Task statement:
State the number of lines in these records that include the string "gray", and say nothing more.

======

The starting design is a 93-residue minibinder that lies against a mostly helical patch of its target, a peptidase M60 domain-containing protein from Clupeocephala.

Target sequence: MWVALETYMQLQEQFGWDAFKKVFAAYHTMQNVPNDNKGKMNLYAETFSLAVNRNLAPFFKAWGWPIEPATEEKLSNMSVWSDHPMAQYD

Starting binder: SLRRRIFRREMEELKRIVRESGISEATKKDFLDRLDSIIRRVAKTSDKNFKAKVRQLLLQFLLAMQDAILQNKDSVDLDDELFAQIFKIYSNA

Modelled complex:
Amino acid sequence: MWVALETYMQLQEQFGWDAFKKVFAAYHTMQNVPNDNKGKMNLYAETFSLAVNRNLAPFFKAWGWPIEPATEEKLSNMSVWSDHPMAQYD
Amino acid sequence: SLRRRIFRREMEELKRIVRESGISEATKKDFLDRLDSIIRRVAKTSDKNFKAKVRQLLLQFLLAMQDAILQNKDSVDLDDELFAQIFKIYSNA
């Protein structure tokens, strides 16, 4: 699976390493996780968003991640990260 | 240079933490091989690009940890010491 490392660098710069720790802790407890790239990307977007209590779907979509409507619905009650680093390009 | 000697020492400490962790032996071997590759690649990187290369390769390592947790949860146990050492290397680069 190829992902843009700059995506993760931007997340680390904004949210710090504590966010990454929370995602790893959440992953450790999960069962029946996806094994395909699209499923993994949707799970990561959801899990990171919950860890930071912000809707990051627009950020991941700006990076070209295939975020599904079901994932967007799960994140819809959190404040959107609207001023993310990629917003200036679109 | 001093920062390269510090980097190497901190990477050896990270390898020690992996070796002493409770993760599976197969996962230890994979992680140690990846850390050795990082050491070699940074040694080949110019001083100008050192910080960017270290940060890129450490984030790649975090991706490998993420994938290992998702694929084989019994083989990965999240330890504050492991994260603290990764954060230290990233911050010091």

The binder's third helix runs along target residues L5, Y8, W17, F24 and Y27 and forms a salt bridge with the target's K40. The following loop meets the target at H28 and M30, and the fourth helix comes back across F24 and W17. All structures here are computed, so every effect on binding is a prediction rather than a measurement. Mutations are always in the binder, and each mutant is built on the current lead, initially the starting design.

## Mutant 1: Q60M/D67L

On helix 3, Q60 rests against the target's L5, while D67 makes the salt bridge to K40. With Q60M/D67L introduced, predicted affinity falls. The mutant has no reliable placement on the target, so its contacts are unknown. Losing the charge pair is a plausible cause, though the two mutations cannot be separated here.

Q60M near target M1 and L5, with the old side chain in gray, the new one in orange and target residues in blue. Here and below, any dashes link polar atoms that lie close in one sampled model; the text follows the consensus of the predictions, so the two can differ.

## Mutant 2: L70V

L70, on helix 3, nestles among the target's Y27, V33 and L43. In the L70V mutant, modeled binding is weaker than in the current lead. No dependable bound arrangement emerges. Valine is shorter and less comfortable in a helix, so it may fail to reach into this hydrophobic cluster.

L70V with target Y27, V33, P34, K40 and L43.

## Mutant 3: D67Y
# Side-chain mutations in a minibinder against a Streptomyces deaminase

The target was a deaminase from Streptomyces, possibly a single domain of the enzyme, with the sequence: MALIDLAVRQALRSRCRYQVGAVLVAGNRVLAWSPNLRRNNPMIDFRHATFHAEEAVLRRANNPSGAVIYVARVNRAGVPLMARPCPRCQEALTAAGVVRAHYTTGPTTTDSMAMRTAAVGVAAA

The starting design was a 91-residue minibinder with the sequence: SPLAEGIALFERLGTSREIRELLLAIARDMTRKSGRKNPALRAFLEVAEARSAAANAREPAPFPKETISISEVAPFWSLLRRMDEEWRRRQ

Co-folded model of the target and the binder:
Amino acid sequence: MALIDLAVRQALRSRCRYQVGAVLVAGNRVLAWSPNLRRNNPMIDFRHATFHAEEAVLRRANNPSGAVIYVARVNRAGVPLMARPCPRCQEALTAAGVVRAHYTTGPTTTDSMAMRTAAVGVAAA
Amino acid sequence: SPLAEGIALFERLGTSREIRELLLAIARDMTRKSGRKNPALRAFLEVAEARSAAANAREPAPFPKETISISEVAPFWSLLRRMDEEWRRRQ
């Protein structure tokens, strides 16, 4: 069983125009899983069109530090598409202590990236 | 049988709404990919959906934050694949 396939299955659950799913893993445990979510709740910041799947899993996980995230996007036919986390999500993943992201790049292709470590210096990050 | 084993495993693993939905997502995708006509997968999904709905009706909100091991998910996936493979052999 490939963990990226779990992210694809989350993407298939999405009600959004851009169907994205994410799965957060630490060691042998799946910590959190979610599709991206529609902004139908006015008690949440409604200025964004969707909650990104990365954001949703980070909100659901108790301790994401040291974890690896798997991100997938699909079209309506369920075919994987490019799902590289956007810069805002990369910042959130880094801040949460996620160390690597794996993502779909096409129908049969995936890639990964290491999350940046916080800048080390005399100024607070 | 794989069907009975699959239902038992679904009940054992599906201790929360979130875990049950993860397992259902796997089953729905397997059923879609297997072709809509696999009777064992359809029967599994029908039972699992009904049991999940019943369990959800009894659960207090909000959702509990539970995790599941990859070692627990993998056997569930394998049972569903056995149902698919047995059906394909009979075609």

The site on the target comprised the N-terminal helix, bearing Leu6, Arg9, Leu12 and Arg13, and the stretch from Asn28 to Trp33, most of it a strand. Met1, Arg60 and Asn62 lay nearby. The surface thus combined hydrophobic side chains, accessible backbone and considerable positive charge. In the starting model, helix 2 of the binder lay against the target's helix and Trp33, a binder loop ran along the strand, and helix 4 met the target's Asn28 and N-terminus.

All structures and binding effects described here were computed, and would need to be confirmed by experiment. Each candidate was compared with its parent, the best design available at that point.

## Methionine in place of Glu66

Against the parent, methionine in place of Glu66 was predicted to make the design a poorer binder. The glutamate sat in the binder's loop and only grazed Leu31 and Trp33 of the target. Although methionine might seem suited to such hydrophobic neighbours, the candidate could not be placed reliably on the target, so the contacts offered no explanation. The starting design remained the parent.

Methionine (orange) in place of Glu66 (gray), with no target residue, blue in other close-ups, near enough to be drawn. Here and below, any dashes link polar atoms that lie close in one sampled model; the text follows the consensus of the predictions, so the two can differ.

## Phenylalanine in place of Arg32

======

Output:
2